Der Industrieverband Swissmem sieht im Protektionismus ein Problem, worin sich aber Trump und Harris auch kaum unterscheiden. «Die bereits heute bestehenden Marktverzerrungen auch zu Lasten der Schweizer Exportindustrie werden damit fortgesetzt», sagte Swissmem-Sprecher Noé Blancpain.

In der ersten Amtszeit Donald Trumps spielte die Schweiz ihre Trümpfe gemäss Swissmem gut aus. Trump sei offen gegenüber der Technologie. Auch in dessen zweiter Amtszeit sollte die Schweizer Wirtschaft ihre Chancen wahrnehmen und auf ihre Stärken setzen können.

Wirtschaftsbeziehungen stetig verbessert

Rahul Sahgal, CEO der Swiss-American Chamber of Commerce, mahnte zu mehr Gelassenheit nach der Wahl. Die wirtschaftlichen Beziehungen zu den USA hätten sich die letzten Jahrzehnte stetig verbessert, ungeachtet davon, welche Partei gerade am Ruder war. «Dies wird auch weiterhin so sein», sagte er in einem Gespräch mit AWP.
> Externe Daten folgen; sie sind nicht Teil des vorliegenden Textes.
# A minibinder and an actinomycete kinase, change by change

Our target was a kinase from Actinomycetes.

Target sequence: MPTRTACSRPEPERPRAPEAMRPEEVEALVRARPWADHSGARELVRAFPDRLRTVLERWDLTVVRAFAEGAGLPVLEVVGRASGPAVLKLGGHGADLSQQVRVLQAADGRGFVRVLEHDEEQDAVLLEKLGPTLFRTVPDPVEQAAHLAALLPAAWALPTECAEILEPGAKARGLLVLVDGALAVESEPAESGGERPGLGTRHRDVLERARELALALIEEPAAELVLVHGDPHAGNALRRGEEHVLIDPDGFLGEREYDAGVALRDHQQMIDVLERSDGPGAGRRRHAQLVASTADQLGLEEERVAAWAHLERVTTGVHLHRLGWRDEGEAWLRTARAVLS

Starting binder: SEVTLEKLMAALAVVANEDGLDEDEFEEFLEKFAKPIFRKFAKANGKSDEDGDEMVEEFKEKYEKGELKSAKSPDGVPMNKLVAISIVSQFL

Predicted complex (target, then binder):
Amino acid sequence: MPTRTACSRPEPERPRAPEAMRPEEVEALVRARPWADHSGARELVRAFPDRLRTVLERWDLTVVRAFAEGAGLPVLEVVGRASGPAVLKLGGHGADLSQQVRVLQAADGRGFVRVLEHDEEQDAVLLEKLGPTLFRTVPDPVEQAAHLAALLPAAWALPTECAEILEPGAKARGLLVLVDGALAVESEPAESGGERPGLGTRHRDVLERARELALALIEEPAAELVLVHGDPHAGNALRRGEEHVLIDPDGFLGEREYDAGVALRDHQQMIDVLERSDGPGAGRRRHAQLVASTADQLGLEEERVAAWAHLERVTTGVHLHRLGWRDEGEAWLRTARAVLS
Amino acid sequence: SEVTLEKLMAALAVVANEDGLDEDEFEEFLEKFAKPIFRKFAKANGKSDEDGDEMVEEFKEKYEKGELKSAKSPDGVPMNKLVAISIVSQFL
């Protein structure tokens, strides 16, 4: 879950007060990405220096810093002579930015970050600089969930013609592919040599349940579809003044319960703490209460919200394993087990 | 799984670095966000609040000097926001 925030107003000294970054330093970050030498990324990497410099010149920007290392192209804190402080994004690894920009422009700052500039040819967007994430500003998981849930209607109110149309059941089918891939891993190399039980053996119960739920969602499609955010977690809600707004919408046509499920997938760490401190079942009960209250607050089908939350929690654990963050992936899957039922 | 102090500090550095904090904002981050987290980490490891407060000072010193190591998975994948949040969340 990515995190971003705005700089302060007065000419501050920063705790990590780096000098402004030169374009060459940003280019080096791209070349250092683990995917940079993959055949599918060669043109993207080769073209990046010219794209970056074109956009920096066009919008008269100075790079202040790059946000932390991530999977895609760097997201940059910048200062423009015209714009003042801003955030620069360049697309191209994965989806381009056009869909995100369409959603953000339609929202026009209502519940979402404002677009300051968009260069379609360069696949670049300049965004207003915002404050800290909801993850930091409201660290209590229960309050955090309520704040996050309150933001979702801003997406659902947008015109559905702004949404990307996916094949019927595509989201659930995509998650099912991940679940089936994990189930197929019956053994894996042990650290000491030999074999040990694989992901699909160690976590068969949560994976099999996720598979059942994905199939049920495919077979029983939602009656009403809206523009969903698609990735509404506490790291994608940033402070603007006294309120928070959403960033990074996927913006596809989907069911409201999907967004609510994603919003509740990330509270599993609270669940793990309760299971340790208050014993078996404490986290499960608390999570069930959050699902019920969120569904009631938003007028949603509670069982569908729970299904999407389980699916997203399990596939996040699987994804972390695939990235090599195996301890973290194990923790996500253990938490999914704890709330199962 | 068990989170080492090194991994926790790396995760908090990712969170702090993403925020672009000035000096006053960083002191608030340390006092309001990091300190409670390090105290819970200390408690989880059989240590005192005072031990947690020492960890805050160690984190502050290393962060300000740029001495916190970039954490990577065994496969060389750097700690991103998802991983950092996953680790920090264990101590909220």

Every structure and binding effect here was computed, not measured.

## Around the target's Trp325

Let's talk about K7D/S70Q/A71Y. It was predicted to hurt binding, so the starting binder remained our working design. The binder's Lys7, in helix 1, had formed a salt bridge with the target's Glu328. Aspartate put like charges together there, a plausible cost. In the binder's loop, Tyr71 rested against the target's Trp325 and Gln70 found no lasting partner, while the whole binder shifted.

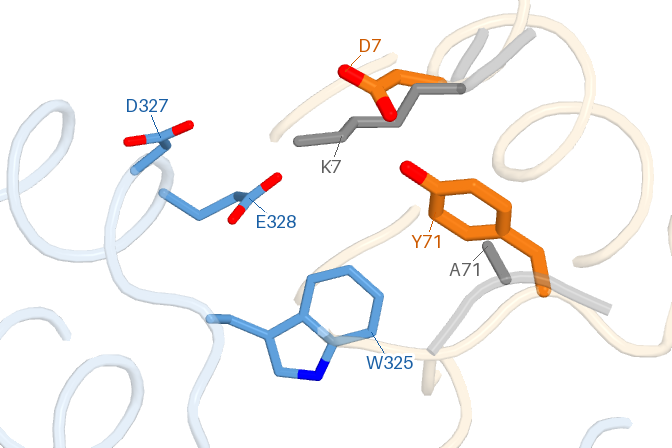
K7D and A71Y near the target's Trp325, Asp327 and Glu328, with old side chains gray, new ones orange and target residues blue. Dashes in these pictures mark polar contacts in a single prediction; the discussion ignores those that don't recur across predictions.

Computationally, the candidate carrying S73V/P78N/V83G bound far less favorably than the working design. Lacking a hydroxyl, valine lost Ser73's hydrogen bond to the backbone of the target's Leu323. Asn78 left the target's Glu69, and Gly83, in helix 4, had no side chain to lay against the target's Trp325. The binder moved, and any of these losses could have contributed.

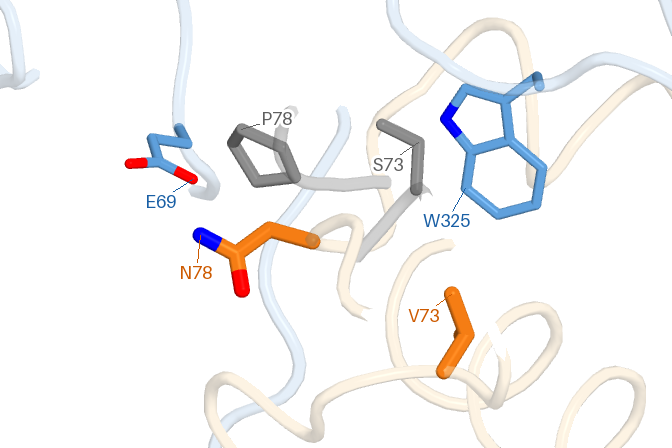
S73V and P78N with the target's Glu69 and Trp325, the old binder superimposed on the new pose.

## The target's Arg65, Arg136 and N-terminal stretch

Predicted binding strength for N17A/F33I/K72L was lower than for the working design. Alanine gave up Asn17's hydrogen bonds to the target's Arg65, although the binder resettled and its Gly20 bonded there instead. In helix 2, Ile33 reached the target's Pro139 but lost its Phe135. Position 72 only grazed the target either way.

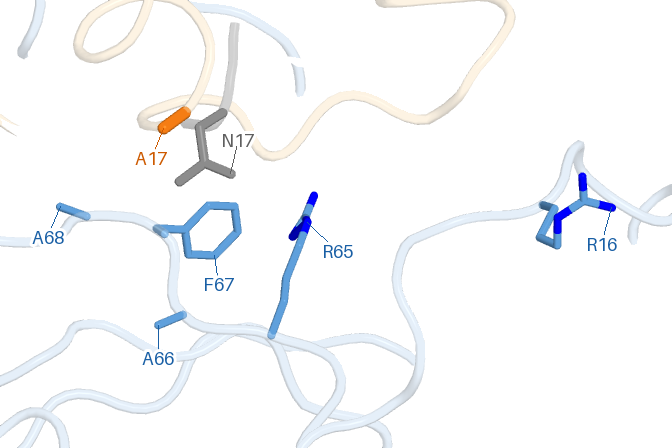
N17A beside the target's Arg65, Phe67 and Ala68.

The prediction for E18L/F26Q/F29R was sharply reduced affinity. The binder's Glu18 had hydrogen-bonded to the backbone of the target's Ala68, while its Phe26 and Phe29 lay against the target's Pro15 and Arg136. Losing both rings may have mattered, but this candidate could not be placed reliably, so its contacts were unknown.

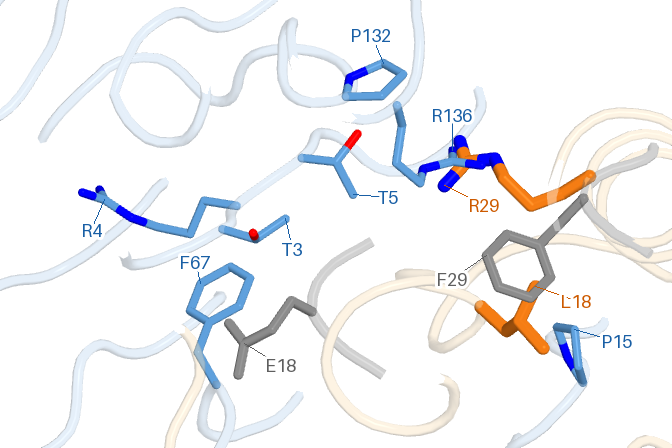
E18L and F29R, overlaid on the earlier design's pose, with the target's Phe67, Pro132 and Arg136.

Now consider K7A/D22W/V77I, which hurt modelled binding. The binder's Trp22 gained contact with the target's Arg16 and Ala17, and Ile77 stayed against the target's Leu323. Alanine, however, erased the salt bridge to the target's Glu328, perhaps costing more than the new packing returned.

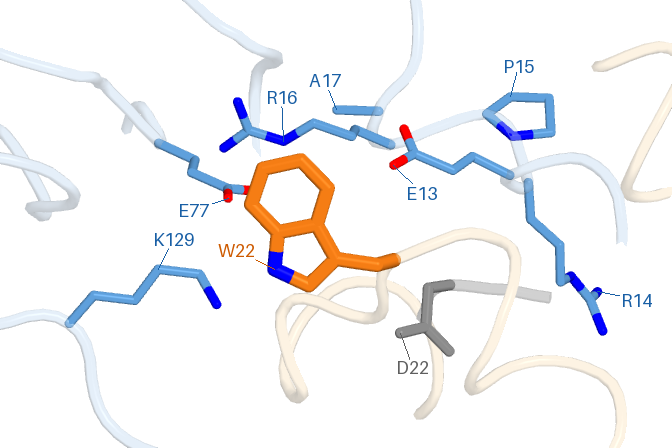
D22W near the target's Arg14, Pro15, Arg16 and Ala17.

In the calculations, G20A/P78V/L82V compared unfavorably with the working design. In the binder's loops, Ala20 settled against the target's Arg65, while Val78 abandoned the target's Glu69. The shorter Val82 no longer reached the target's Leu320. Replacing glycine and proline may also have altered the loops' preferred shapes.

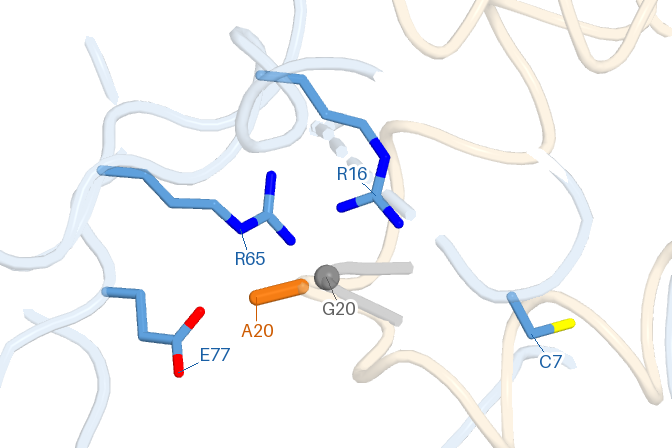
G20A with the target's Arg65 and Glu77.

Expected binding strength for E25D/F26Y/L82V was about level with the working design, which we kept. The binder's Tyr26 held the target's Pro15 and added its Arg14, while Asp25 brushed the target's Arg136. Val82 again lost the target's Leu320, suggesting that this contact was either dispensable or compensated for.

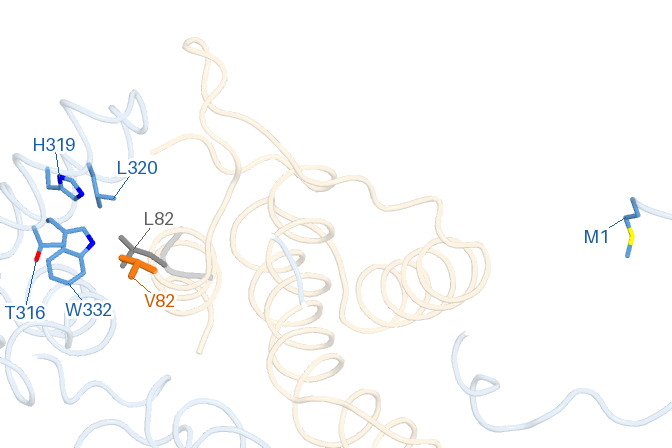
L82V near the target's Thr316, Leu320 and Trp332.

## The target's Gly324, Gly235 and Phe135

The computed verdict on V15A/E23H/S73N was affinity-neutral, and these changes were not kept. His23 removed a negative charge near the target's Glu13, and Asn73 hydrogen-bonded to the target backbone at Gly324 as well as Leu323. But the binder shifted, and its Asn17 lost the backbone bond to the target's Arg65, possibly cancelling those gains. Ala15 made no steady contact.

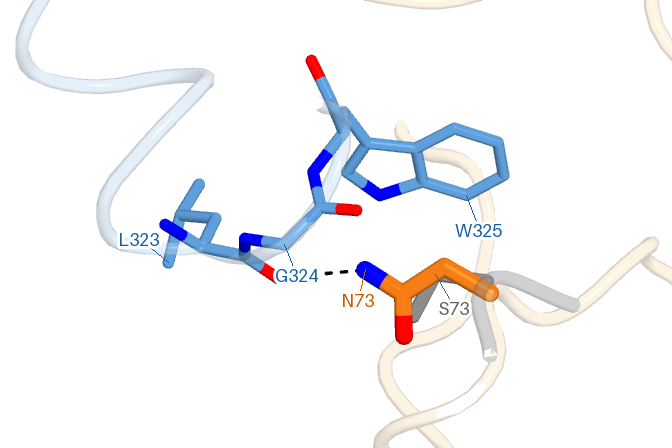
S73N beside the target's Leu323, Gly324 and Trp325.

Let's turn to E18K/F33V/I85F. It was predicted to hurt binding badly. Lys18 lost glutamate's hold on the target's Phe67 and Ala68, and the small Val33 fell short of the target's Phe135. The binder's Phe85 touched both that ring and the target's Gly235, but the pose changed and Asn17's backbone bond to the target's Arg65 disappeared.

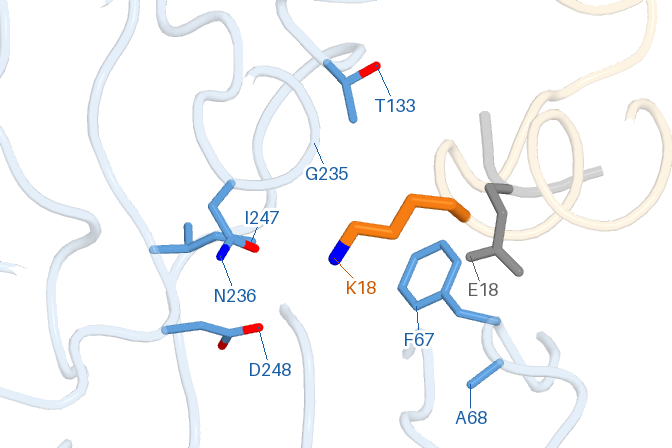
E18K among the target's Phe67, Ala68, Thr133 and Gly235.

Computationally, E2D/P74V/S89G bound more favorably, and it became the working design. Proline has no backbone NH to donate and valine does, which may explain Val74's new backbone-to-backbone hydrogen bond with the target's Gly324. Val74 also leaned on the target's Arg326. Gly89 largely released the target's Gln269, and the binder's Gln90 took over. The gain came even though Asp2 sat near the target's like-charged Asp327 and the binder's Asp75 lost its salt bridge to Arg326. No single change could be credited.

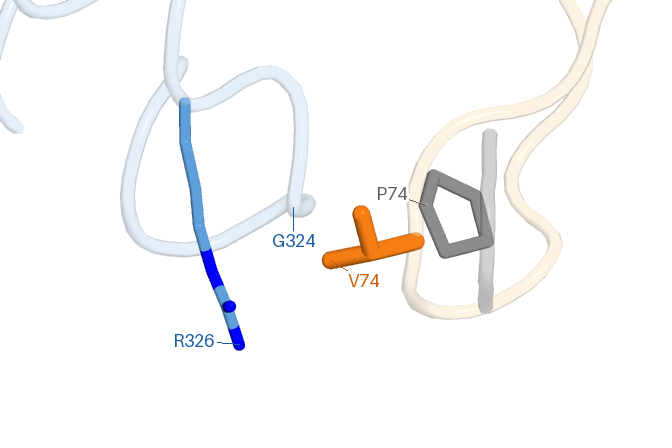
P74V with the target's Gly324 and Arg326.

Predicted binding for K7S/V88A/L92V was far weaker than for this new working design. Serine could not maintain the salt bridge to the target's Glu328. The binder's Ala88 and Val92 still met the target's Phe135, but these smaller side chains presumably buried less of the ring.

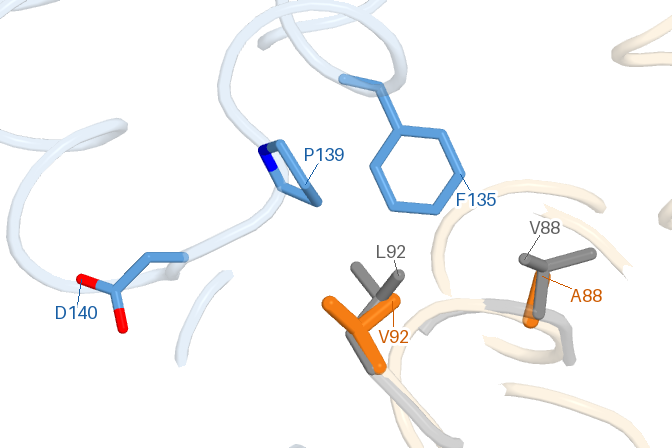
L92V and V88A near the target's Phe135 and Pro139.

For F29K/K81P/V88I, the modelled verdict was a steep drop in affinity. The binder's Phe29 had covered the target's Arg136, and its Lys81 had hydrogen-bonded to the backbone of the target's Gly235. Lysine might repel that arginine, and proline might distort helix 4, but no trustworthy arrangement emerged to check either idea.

Dieser Auffassung schloss sich auch Jan Atteslander, Mitglied der Geschäftsleitung und Bereichsleiter Aussenwirtschaft bei Economiesuisse, an. «Wir erwarten keine grosse Veränderung des Trends.» So seien viele Schweizer Firmen sehr eng im US-Markt verankert und der Wechsel im Weissen Haus dürfte keinen grossen Einfluss auf ihre Geschäfte haben.

Dennoch sehen beide die Gefahr eines zunehmenden Protektionismus. Dies wäre aber vermutlich auch unter einer Präsidentschaft der Demokraten ähnlich gewesen. Ob Trump seine Ankündigungen von vor der Wahl auch wirklich umsetzen kann, sei auch noch nicht klar, so Sahgal. Denn für generell höhere Zölle gegen alle Handelspartner benötige Trump eine Mehrheit in beiden Kammern des Kongresses, die bisher noch nicht sicher ist.

Auch Vorteile für die Schweiz möglich

Die Wahl von Trump biete auch Vorteile für Schweizer Firmen, hob Sahgal hervor. So gehe er davon aus, dass unter der Präsidentschaft von Trump die Regulierungen zurückgefahren werden und versucht werde, die Steuern zu senken, wovon auch Schweizer Firmen jedenfalls kurzfristig profitieren würden.

Die zu erwartenden Steuersenkungen könnten gemäss Economiesuisse-Ökonom Atteslander auch noch Auswirkungen auf die Schweiz selber haben. So könnte der Standort USA für Schweizer Firmen attraktiver werden und Investitionen verstärkt in die USA abfliessen. Dies könnte dazu führen, dass auch die Schweiz Massnahmen zur Verbesserung der eigenen wirtschaftlichen Rahmenbedingungen trifft, so Atteslander weiter.

Insgesamt braucht die Schweiz laut Atteslander «eine kluge Diversifizierungspolitik» in der Aussenwirtschaftspolitik. So müsse die Schweiz sowohl auf Freihandelsabkommen mit Drittstaaten setzen als auch die bilateralen Abkommen mit der EU stabilisieren. Aktuell sei die Schweiz hier auf einem guten Weg.